Japanese kumihimo, braided decorative cords, date back to the Asuka period when they were associated with Buddhist alter decorations and scripture, and seem to have come to Japan along with Buddhism. In the Heian period when aristocratic culture flourished, kumihimo became a part of formal dress for nobility as well as decorative pieces attached to swords.
After the Kamakura period when the samurai class rose, these cords served as functional tools for military equipment such as sageo used to bind samurai armor, swords, and helmets. With the burgeoning merchant culture of the Edo period, kumihimo became more common, and their use expanded into decorative cords to hold kimono belts in place as well as for netsuke, which are hand-carved clasps used to hold small pouches to belts.

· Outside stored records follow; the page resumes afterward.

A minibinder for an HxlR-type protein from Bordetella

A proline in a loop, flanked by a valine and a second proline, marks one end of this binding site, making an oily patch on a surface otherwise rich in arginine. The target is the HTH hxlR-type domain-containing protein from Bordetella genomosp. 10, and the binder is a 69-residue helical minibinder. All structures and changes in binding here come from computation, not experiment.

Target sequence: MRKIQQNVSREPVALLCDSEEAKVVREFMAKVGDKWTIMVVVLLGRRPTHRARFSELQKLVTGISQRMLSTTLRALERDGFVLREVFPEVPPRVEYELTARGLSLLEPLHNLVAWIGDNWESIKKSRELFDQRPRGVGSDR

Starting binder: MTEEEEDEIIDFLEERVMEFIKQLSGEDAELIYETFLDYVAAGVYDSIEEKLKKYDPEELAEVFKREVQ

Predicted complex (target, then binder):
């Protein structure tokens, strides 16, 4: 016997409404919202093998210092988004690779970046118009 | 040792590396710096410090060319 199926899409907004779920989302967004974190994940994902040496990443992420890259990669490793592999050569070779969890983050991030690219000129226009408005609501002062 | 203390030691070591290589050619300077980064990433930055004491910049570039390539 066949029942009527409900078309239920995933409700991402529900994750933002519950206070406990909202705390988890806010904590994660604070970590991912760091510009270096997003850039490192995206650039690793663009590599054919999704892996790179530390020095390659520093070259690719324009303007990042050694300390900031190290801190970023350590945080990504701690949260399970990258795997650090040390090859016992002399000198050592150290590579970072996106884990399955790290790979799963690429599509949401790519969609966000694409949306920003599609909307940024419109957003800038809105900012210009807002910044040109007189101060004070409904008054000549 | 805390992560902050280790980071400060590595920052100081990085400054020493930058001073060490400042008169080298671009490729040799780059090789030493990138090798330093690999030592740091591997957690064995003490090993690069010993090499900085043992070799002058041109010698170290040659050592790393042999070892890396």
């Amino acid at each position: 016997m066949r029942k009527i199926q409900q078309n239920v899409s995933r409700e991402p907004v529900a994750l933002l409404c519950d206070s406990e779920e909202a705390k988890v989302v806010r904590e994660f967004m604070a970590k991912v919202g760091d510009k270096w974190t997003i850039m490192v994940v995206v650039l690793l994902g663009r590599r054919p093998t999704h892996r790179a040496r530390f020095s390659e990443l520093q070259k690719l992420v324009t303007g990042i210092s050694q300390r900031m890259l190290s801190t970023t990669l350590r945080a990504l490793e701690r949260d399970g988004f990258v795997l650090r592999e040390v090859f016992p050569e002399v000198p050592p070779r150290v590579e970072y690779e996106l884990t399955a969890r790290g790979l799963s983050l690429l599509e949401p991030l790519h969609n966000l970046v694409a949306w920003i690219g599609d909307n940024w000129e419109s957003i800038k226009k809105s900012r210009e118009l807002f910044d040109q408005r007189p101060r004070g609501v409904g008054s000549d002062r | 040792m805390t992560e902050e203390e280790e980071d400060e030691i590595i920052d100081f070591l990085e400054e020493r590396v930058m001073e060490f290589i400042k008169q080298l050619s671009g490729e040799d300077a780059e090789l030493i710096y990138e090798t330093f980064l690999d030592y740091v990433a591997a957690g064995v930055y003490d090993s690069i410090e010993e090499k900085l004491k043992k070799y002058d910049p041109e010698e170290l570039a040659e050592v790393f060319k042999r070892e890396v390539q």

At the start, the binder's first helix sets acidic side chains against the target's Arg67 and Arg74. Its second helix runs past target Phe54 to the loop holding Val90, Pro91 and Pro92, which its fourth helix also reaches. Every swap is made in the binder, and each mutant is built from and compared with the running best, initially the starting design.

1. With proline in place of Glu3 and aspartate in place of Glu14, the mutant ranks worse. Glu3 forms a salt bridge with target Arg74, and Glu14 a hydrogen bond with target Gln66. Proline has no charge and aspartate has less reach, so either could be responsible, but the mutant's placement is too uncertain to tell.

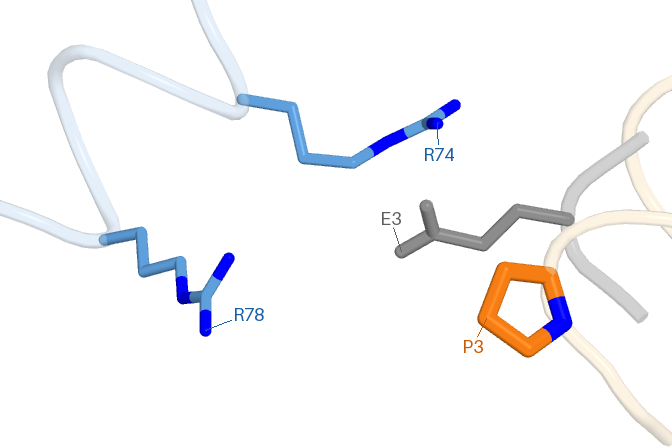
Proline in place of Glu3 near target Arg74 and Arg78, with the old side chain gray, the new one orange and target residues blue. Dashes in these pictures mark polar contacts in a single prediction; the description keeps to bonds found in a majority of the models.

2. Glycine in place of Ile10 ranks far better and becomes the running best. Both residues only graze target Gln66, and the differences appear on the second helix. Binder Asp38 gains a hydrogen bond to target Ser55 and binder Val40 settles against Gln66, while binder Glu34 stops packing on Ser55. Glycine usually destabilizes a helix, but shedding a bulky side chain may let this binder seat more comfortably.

Kumihimo techniques developed further with the weaving machines that could braid colorful patterns. In contrast to the braided cords common to Kyoto, which have elegant colors developed from the background of court society, the special feature of Tokyo Braided Cords is their nonchalant yet profound hues influenced by samurai and merchant cultures. The colors that reflect Japan’s four seasons dazzle with delicate patterns. Craftsmen of this trade reveal their skill by making kumihimo that maintain shape when tied, yet are not rigid. They pay close attention to the intersection of threads as well. Today, as Japanese clothing has taken a backseat to its Western counterpart, one can see kumihimo in neckties and cufflinks as well. More novel items such as dog leashes continue to evolve into the purview of the master weavers as they look for new ways to display their skills. Japan’s cord weaving techniques are unparalleled, and the precision, beauty, and strength of Tokyo Braided Cords put them at the top of the top.